The county's Geographic Information Systems Department is working out some inconsistencies in address numbers to make it easier for emergency responders to find homes and businesses.
But officials say finding homes in the county's rural areas - where homes are farther apart and have longer driveways than in the Martinez-Evans area - is difficult because not all properties are properly marked with the address.
"The (emergency) vehicles are constantly having problems in some areas of the county, especially in mobile home parks, in finding certain homes," said Pam Tucker, the county's Emergency Services director. "Addressing is a big issue with us."
The county passed an ordinance on addressing in 2000 that residential properties are required to have address numbers at least four inches tall displayed against a contrasting background on a fence, post, wall, mailbox or other structure at a height of 4 feet at the driveway entrance. Homes not in subdivisions also must have the house number posted on the home near the front door, the ordinance states.
Jeff Browning, the county's Planning and Development Services Division director, said many businesses, especially those along Washington Road, are difficult to find because they do not have properly posted address numbers.
"The majority of the businesses either are not posting them or they are not visible," Browning said.
The ordinance requires businesses to post at least four-inch numbers at the street and on their building.
"It's inconvenient for everybody, but it's critical for the emergency responders," Tucker said.
In other action at the meeting, Mark Chostner, the county's Facility Planning and Construction manager, said he hopes the four temporary fire stations that went operational Jan. 1 will soon be replaced by permanent buildings.
"They are not built yet, but they are headed our way," Chostner said.
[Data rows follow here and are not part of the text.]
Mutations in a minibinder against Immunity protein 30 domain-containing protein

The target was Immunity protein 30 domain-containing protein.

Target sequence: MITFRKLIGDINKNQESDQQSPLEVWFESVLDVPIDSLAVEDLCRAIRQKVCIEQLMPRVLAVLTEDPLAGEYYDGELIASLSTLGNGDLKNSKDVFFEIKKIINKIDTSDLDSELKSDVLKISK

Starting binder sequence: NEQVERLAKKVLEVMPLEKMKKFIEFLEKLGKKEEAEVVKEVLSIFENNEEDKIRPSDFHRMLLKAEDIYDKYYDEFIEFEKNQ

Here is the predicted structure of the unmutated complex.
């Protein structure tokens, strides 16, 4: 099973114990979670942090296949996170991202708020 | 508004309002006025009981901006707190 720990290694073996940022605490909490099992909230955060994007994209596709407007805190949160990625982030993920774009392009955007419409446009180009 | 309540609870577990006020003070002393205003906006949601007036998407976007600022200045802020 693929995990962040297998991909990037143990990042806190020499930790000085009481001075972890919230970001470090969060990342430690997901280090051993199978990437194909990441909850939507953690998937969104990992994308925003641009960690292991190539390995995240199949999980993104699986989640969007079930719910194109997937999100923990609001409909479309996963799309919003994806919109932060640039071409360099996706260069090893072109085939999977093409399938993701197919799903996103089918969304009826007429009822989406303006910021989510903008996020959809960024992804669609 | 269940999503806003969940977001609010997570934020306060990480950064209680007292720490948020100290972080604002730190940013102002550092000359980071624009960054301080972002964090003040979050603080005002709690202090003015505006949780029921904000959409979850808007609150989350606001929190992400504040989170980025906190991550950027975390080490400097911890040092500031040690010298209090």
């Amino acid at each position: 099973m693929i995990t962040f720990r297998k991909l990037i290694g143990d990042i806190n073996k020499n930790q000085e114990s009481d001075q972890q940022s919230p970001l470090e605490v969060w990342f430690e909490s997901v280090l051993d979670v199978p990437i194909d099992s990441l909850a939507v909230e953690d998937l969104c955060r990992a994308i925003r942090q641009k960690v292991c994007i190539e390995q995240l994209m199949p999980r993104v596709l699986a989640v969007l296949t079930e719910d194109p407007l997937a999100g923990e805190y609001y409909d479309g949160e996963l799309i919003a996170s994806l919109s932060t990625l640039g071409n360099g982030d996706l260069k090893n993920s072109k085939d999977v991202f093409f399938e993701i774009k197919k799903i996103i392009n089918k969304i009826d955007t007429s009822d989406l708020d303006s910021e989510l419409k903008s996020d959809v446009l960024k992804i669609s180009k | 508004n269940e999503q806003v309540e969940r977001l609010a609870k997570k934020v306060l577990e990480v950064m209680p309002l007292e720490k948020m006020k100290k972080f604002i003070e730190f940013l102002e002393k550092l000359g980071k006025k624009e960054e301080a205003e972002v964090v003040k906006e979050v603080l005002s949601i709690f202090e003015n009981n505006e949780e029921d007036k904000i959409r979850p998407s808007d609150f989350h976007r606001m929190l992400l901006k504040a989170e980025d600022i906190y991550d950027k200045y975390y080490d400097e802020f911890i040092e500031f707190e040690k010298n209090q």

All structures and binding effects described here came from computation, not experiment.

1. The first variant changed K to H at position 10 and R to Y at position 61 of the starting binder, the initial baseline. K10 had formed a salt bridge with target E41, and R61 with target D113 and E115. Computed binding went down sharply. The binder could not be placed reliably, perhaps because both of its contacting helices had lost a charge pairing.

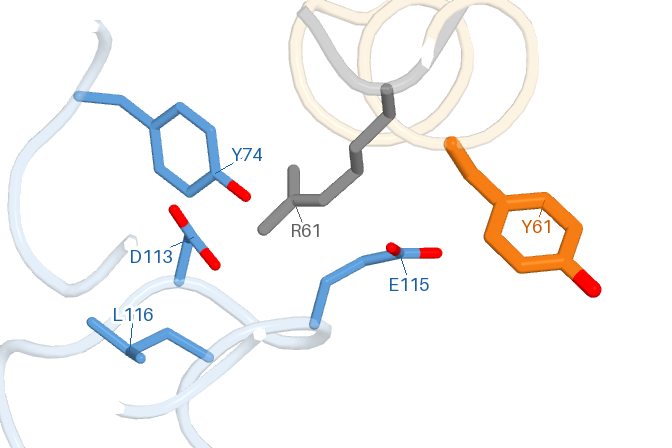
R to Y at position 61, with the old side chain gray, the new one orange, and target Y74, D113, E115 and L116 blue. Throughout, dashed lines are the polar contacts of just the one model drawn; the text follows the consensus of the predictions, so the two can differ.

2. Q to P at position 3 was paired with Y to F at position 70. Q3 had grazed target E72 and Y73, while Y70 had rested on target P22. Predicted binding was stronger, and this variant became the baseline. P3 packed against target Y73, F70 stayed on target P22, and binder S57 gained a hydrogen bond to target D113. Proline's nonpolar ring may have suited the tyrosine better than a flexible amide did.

The new fire stations will replace temporary buildings at 1646 Clary Cut Road in Harlem, 480 Sugarcreek Drive in Grovetown, 6870 Cobbham Road in Appling and 1090 Old Louisville Road in Grovetown.
Construction plans for the four buildings, which are slated to be built simultaneously, are going through the permitting stage through several county departments. Chostner said the project should go out to bid later this month.
He said construction is expected to start in September on the project, which will take an estimated 10 months.